Nonetheless a sizable number of the new Democratic majority in the House support the idea, as well as about a third of the Democratic caucus in the Senate.
There are at least two major problems with it. The first and most important is that it’s utterly implausible. One study by the libertarian Mercatus Center at George Mason University estimated that expanding Medicare to the whole taxpaying population would cost an additional $32.6 trillion over 10 years. That is—how to put it?—not something the U.S. government, or any government, can afford. Progressives dispute the number but not convincingly.

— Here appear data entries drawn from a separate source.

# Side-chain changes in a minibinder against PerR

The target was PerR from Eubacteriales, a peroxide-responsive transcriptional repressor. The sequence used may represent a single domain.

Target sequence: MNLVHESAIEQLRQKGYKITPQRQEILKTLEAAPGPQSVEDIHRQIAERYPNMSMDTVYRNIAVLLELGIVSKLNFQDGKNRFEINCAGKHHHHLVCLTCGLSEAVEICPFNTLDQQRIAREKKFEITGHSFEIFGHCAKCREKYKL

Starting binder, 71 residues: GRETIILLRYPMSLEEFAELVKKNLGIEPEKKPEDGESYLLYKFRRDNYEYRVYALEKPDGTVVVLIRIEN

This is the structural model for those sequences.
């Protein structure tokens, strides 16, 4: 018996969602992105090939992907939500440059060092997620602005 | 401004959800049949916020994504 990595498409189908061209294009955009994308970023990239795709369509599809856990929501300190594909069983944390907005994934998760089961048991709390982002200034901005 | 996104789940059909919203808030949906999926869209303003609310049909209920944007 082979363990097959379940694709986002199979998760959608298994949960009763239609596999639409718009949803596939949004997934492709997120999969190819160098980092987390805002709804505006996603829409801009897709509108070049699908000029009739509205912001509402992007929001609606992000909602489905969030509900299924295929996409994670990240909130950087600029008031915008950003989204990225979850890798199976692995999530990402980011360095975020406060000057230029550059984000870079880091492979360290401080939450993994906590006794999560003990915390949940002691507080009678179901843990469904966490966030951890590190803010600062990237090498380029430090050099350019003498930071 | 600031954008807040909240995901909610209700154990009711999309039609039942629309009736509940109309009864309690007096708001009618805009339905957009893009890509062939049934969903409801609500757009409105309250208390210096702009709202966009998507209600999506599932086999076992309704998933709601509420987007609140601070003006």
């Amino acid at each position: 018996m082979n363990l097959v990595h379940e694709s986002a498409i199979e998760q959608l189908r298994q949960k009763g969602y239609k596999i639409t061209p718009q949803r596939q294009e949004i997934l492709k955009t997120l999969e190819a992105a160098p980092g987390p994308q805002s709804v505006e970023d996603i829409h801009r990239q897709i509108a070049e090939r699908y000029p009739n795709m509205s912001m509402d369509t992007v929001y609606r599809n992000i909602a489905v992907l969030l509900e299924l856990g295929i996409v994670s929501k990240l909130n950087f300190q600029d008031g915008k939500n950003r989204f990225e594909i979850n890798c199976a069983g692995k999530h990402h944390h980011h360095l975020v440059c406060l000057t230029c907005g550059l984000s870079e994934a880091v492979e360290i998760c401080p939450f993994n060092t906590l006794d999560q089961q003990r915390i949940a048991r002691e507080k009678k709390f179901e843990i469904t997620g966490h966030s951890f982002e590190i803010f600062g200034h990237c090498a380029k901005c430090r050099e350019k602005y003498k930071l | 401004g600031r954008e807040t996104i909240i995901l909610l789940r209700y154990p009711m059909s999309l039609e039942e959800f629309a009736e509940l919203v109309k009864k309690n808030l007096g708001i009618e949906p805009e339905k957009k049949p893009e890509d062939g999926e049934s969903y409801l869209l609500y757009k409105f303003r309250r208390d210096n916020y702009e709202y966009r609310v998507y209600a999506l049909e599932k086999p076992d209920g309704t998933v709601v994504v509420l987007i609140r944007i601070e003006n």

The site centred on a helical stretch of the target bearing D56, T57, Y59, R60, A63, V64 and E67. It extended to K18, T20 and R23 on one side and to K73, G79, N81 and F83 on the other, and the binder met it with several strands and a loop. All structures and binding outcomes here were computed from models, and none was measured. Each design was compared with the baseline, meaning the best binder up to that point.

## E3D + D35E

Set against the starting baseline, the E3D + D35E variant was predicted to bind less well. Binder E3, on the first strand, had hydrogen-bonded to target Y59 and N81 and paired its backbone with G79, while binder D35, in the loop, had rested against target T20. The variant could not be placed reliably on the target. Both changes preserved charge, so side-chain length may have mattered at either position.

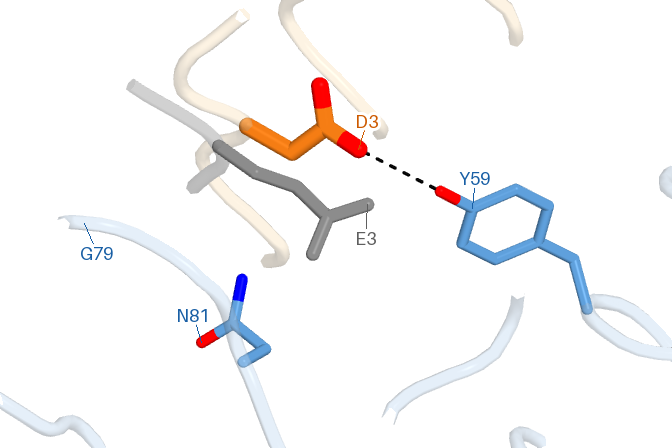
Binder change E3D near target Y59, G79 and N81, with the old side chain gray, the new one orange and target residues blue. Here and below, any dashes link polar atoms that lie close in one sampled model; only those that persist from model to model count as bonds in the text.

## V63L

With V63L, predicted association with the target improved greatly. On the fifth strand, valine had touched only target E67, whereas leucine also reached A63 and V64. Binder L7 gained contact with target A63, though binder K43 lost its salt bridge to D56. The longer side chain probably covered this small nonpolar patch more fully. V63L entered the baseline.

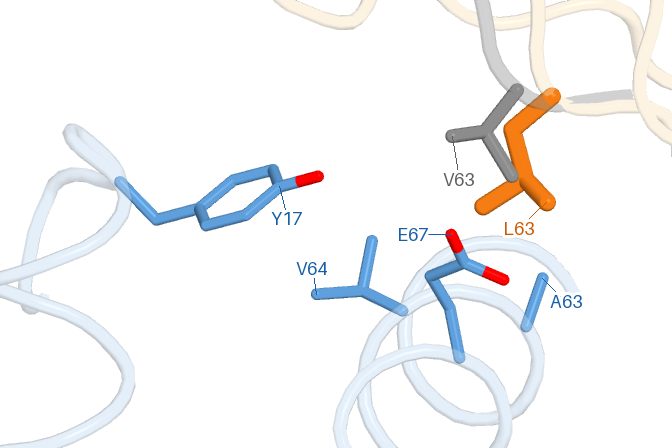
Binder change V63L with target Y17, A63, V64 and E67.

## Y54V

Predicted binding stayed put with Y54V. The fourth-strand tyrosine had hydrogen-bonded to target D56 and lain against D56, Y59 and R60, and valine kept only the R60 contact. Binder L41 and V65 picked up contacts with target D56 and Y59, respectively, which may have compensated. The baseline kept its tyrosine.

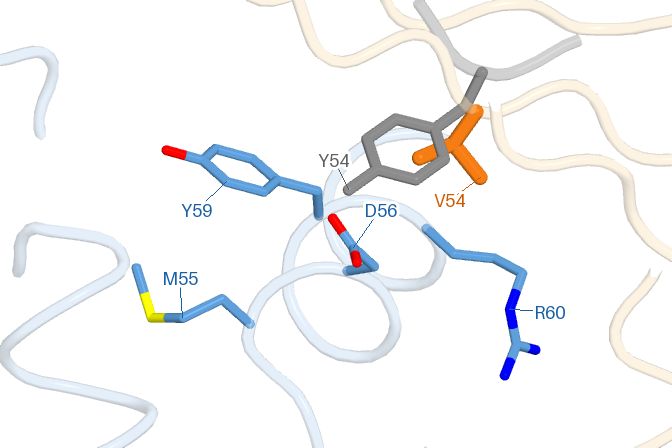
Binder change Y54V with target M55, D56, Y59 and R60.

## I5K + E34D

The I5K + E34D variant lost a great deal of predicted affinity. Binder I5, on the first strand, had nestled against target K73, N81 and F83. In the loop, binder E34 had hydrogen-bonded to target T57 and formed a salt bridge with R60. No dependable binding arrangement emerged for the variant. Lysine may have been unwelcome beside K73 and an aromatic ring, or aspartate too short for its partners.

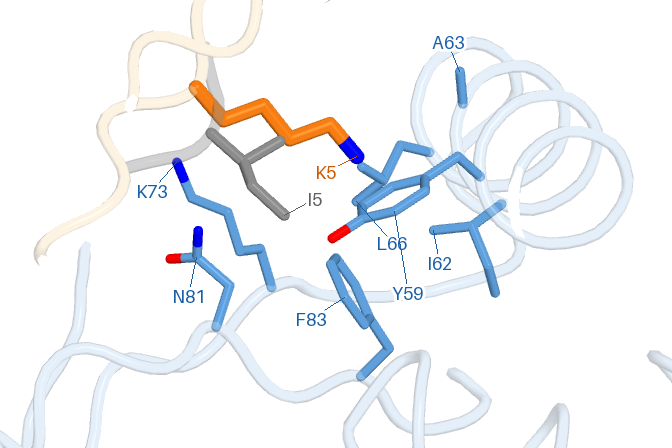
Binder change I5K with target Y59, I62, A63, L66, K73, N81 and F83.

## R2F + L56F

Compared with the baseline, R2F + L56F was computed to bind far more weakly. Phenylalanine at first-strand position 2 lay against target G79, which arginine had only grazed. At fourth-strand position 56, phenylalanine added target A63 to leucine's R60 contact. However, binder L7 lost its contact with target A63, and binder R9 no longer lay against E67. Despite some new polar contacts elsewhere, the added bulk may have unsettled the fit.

The other problem with Medicare for All is rather more amusing. One of the Democratic party’s most powerful and reliable constituencies—public-sector unions—is having second thoughts about it. In Albany, New York, state lawmakers are considering a bill that would in essence make the state the sole provider of health insurance to all New York residents—a kind of state-level Medicare for All. But it has suddenly dawned on unions representing government workers that if such a thing were put in place, they would no longer have the power to negotiate generous insurance plans from private-sector providers.
Of course the bill’s supporters claim that under the New York Health Care Act, as it’s called, health insurance benefits would be even more generous than they already are. But union officials are smart enough to know that the government can offer great benefits today and take them away tomorrow. And with no more private-sector providers for union negotiators to shake down and threaten—sorry, negotiate with—the state could unilaterally take away those benefits the next time there’s a budget crunch. No more free massage therapy sessions for state employees, basically.
If there’s one thing The Scrapbook loves, it’s watching Democrats brawl with each other when the consequences of their dumb ideas become reality. Pass the popcorn.